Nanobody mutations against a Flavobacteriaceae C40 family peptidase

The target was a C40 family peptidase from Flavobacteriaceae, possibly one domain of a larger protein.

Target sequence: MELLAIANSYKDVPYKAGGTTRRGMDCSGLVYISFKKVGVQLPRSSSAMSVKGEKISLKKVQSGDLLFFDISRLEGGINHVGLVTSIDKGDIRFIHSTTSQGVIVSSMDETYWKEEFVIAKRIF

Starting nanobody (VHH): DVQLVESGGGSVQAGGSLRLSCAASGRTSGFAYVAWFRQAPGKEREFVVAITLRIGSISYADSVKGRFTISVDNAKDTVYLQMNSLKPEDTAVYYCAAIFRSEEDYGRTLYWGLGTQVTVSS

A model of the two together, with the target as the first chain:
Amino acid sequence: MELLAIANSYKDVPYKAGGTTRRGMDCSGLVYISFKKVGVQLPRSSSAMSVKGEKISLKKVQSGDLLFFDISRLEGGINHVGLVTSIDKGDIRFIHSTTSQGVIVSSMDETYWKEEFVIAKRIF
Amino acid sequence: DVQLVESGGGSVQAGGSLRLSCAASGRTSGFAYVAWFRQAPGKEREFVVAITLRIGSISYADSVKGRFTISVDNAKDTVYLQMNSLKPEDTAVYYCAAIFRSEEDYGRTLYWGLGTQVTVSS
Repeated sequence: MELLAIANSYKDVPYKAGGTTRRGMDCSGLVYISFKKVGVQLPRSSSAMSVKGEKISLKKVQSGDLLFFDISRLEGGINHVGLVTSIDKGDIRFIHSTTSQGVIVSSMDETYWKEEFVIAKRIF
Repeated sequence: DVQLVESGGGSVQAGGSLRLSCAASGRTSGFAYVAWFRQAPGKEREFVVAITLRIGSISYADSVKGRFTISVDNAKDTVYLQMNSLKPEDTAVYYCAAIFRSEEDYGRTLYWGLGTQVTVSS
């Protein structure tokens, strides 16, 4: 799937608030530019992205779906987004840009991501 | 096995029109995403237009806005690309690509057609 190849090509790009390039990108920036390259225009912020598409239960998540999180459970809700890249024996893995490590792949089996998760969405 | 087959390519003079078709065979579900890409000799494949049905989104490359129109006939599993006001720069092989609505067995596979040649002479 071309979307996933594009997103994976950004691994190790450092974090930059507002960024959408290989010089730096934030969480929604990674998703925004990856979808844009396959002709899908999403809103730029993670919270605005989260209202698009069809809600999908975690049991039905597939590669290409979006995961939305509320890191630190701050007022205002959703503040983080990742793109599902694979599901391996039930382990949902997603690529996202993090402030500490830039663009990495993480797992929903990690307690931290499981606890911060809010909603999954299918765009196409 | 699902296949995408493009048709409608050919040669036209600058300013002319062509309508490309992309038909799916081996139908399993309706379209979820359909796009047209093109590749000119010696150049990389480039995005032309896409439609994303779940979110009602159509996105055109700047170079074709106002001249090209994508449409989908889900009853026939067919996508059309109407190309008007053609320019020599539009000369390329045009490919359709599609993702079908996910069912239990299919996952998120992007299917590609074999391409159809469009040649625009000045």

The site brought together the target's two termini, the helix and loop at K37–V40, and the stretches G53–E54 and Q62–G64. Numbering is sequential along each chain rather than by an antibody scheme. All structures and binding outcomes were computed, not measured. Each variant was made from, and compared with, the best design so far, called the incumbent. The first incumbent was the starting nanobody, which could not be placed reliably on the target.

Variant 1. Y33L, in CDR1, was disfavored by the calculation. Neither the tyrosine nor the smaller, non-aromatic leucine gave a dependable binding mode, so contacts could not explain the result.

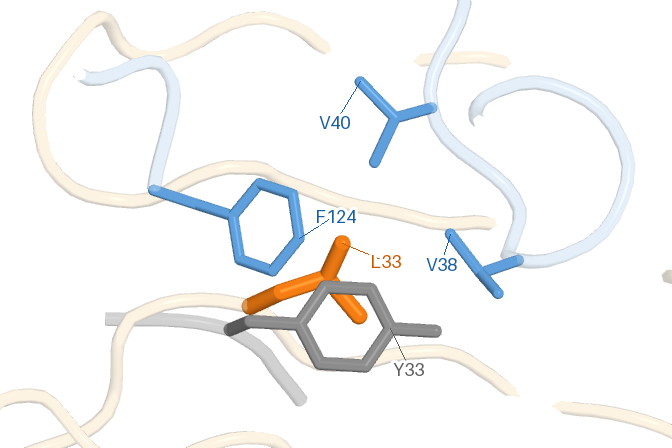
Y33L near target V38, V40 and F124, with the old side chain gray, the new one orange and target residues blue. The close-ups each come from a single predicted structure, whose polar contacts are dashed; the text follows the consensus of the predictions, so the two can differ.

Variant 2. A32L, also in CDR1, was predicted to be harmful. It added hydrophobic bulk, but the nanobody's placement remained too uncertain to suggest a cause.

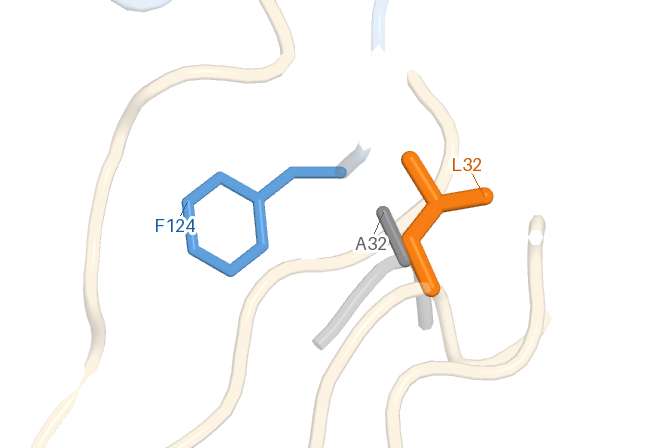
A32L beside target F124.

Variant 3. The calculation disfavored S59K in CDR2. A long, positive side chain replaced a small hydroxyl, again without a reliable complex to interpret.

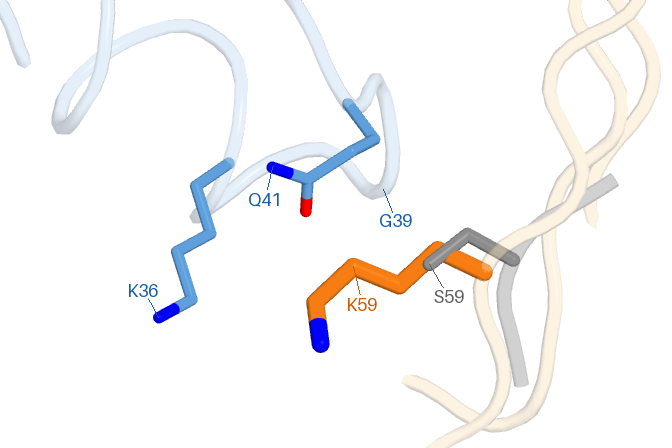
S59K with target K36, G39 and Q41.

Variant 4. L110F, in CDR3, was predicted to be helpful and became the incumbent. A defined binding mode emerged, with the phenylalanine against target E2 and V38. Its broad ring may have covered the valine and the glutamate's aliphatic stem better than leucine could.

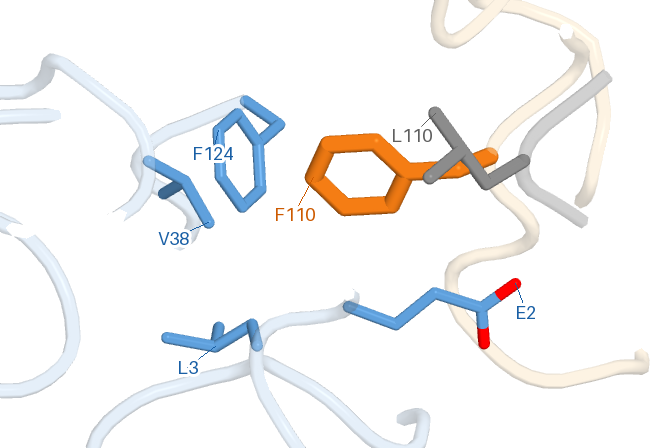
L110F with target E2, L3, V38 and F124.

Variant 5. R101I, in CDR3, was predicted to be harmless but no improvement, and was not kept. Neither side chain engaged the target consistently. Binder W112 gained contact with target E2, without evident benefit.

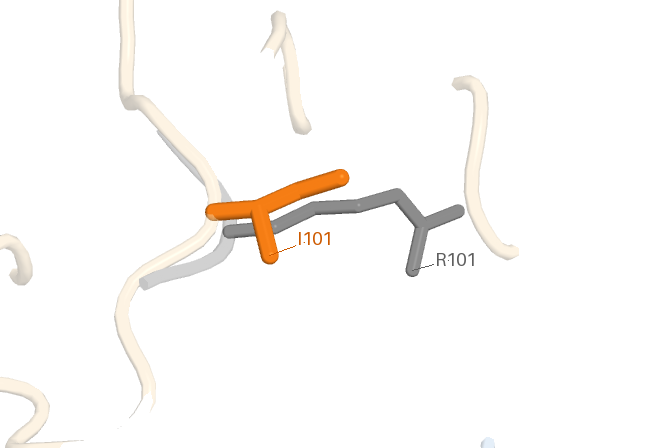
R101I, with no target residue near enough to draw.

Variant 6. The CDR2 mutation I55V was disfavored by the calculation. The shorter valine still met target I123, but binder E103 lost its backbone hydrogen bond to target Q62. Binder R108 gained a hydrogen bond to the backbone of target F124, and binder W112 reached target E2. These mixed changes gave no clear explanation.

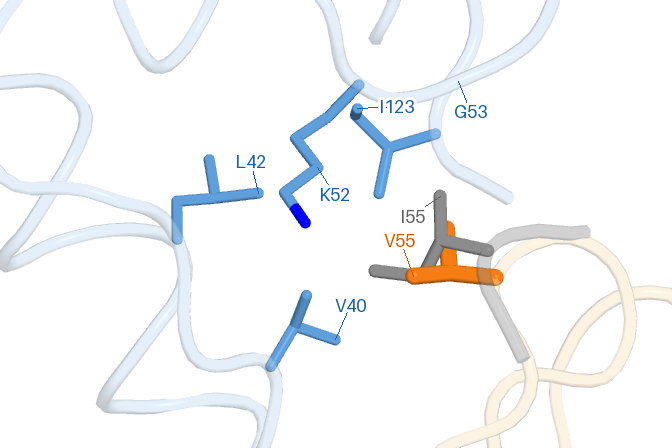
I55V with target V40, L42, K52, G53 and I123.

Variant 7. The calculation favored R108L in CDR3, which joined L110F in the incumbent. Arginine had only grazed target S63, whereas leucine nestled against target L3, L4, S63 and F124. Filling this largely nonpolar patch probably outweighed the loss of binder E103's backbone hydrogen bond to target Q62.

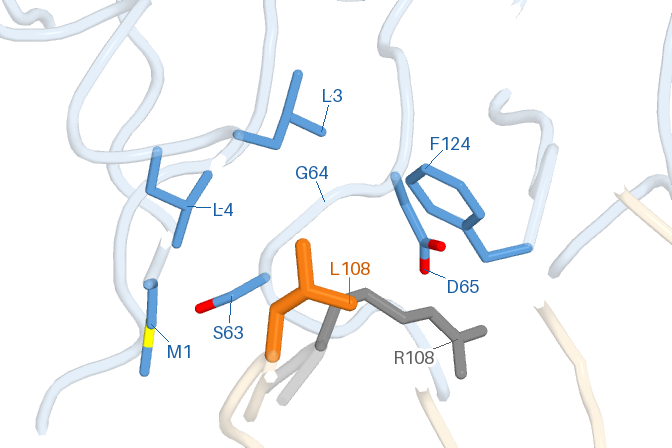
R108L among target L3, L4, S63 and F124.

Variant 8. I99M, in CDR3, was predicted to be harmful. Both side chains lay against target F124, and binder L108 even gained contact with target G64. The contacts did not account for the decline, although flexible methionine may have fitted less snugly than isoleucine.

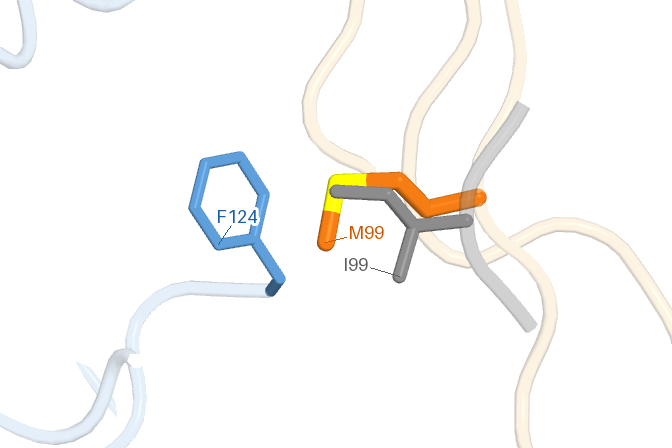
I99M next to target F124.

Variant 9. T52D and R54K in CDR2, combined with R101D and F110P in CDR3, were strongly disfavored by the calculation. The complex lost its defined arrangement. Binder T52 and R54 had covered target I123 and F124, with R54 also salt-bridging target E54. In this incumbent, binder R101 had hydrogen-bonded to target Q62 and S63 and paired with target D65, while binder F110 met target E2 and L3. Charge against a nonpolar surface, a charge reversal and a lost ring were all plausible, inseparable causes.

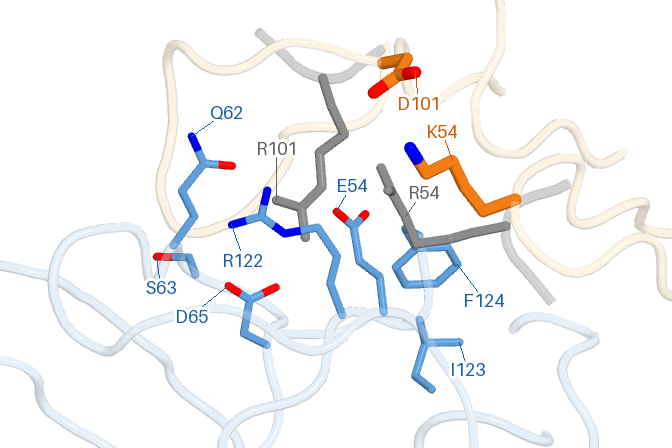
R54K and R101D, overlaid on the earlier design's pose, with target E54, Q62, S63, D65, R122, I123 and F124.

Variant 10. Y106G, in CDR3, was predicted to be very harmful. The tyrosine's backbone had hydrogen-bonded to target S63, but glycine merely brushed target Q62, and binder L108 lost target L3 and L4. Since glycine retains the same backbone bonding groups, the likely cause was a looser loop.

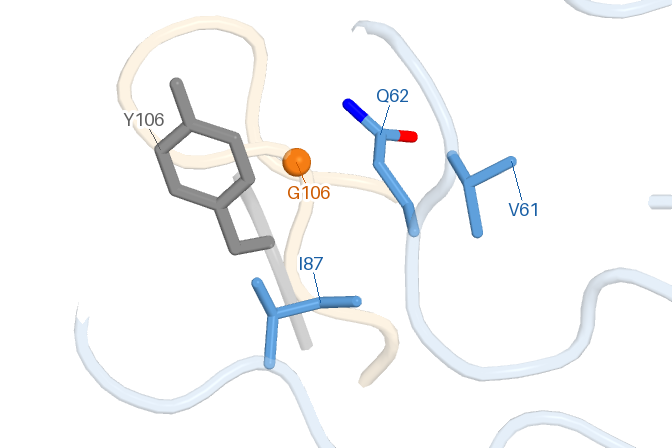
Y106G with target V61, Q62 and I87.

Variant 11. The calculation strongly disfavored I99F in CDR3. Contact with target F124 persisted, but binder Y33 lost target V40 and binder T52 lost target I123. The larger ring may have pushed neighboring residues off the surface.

■ WORK TO BE COMPLETED ■
All entries are to be duplicated exactly, with the pictures left out.

■ SOLUTION TO THIS PROBLEM ■
Nanobody mutations against a Flavobacteriaceae C40 family peptidase

The target was a C40 family peptidase from Flavobacteriaceae, possibly one domain of a larger protein.

Target sequence: MELLAIANSYKDVPYKAGGTTRRGMDCSGLVYISFKKVGVQLPRSSSAMSVKGEKISLKKVQSGDLLFFDISRLEGGINHVGLVTSIDKGDIRFIHSTTSQGVIVSSMDETYWKEEFVIAKRIF

Starting nanobody (VHH): DVQLVESGGGSVQAGGSLRLSCAASGRTSGFAYVAWFRQAPGKEREFVVAITLRIGSISYADSVKGRFTISVDNAKDTVYLQMNSLKPEDTAVYYCAAIFRSEEDYGRTLYWGLGTQVTVSS

A model of the two together, with the target as the first chain:
Amino acid sequence: MELLAIANSYKDVPYKAGGTTRRGMDCSGLVYISFKKVGVQLPRSSSAMSVKGEKISLKKVQSGDLLFFDISRLEGGINHVGLVTSIDKGDIRFIHSTTSQGVIVSSMDETYWKEEFVIAKRIF
Amino acid sequence: DVQLVESGGGSVQAGGSLRLSCAASGRTSGFAYVAWFRQAPGKEREFVVAITLRIGSISYADSVKGRFTISVDNAKDTVYLQMNSLKPEDTAVYYCAAIFRSEEDYGRTLYWGLGTQVTVSS
Repeated sequence: MELLAIANSYKDVPYKAGGTTRRGMDCSGLVYISFKKVGVQLPRSSSAMSVKGEKISLKKVQSGDLLFFDISRLEGGINHVGLVTSIDKGDIRFIHSTTSQGVIVSSMDETYWKEEFVIAKRIF
Repeated sequence: DVQLVESGGGSVQAGGSLRLSCAASGRTSGFAYVAWFRQAPGKEREFVVAITLRIGSISYADSVKGRFTISVDNAKDTVYLQMNSLKPEDTAVYYCAAIFRSEEDYGRTLYWGLGTQVTVSS
């Protein structure tokens, strides 16, 4: 799937608030530019992205779906987004840009991501 | 096995029109995403237009806005690309690509057609 190849090509790009390039990108920036390259225009912020598409239960998540999180459970809700890249024996893995490590792949089996998760969405 | 087959390519003079078709065979579900890409000799494949049905989104490359129109006939599993006001720069092989609505067995596979040649002479 071309979307996933594009997103994976950004691994190790450092974090930059507002960024959408290989010089730096934030969480929604990674998703925004990856979808844009396959002709899908999403809103730029993670919270605005989260209202698009069809809600999908975690049991039905597939590669290409979006995961939305509320890191630190701050007022205002959703503040983080990742793109599902694979599901391996039930382990949902997603690529996202993090402030500490830039663009990495993480797992929903990690307690931290499981606890911060809010909603999954299918765009196409 | 699902296949995408493009048709409608050919040669036209600058300013002319062509309508490309992309038909799916081996139908399993309706379209979820359909796009047209093109590749000119010696150049990389480039995005032309896409439609994303779940979110009602159509996105055109700047170079074709106002001249090209994508449409989908889900009853026939067919996508059309109407190309008007053609320019020599539009000369390329045009490919359709599609993702079908996910069912239990299919996952998120992007299917590609074999391409159809469009040649625009000045």

The site brought together the target's two termini, the helix and loop at K37–V40, and the stretches G53–E54 and Q62–G64. Numbering is sequential along each chain rather than by an antibody scheme. All structures and binding outcomes were computed, not measured. Each variant was made from, and compared with, the best design so far, called the incumbent. The first incumbent was the starting nanobody, which could not be placed reliably on the target.

Variant 1. Y33L, in CDR1, was disfavored by the calculation. Neither the tyrosine nor the smaller, non-aromatic leucine gave a dependable binding mode, so contacts could not explain the result.

Y33L near target V38, V40 and F124, with the old side chain gray, the new one orange and target residues blue. The close-ups each come from a single predicted structure, whose polar contacts are dashed; the text follows the consensus of the predictions, so the two can differ.

Variant 2. A32L, also in CDR1, was predicted to be harmful. It added hydrophobic bulk, but the nanobody's placement remained too uncertain to suggest a cause.

A32L beside target F124.

Variant 3. The calculation disfavored S59K in CDR2. A long, positive side chain replaced a small hydroxyl, again without a reliable complex to interpret.

S59K with target K36, G39 and Q41.

Variant 4. L110F, in CDR3, was predicted to be helpful and became the incumbent. A defined binding mode emerged, with the phenylalanine against target E2 and V38. Its broad ring may have covered the valine and the glutamate's aliphatic stem better than leucine could.

L110F with target E2, L3, V38 and F124.

Variant 5. R101I, in CDR3, was predicted to be harmless but no improvement, and was not kept. Neither side chain engaged the target consistently. Binder W112 gained contact with target E2, without evident benefit.

R101I, with no target residue near enough to draw.

Variant 6. The CDR2 mutation I55V was disfavored by the calculation. The shorter valine still met target I123, but binder E103 lost its backbone hydrogen bond to target Q62. Binder R108 gained a hydrogen bond to the backbone of target F124, and binder W112 reached target E2. These mixed changes gave no clear explanation.

I55V with target V40, L42, K52, G53 and I123.

Variant 7. The calculation favored R108L in CDR3, which joined L110F in the incumbent. Arginine had only grazed target S63, whereas leucine nestled against target L3, L4, S63 and F124. Filling this largely nonpolar patch probably outweighed the loss of binder E103's backbone hydrogen bond to target Q62.

R108L among target L3, L4, S63 and F124.

Variant 8. I99M, in CDR3, was predicted to be harmful. Both side chains lay against target F124, and binder L108 even gained contact with target G64. The contacts did not account for the decline, although flexible methionine may have fitted less snugly than isoleucine.

I99M next to target F124.

Variant 9. T52D and R54K in CDR2, combined with R101D and F110P in CDR3, were strongly disfavored by the calculation. The complex lost its defined arrangement. Binder T52 and R54 had covered target I123 and F124, with R54 also salt-bridging target E54. In this incumbent, binder R101 had hydrogen-bonded to target Q62 and S63 and paired with target D65, while binder F110 met target E2 and L3. Charge against a nonpolar surface, a charge reversal and a lost ring were all plausible, inseparable causes.

R54K and R101D, overlaid on the earlier design's pose, with target E54, Q62, S63, D65, R122, I123 and F124.

Variant 10. Y106G, in CDR3, was predicted to be very harmful. The tyrosine's backbone had hydrogen-bonded to target S63, but glycine merely brushed target Q62, and binder L108 lost target L3 and L4. Since glycine retains the same backbone bonding groups, the likely cause was a looser loop.

Y106G with target V61, Q62 and I87.

Variant 11. The calculation strongly disfavored I99F in CDR3. Contact with target F124 persisted, but binder Y33 lost target V40 and binder T52 lost target I123. The larger ring may have pushed neighboring residues off the surface.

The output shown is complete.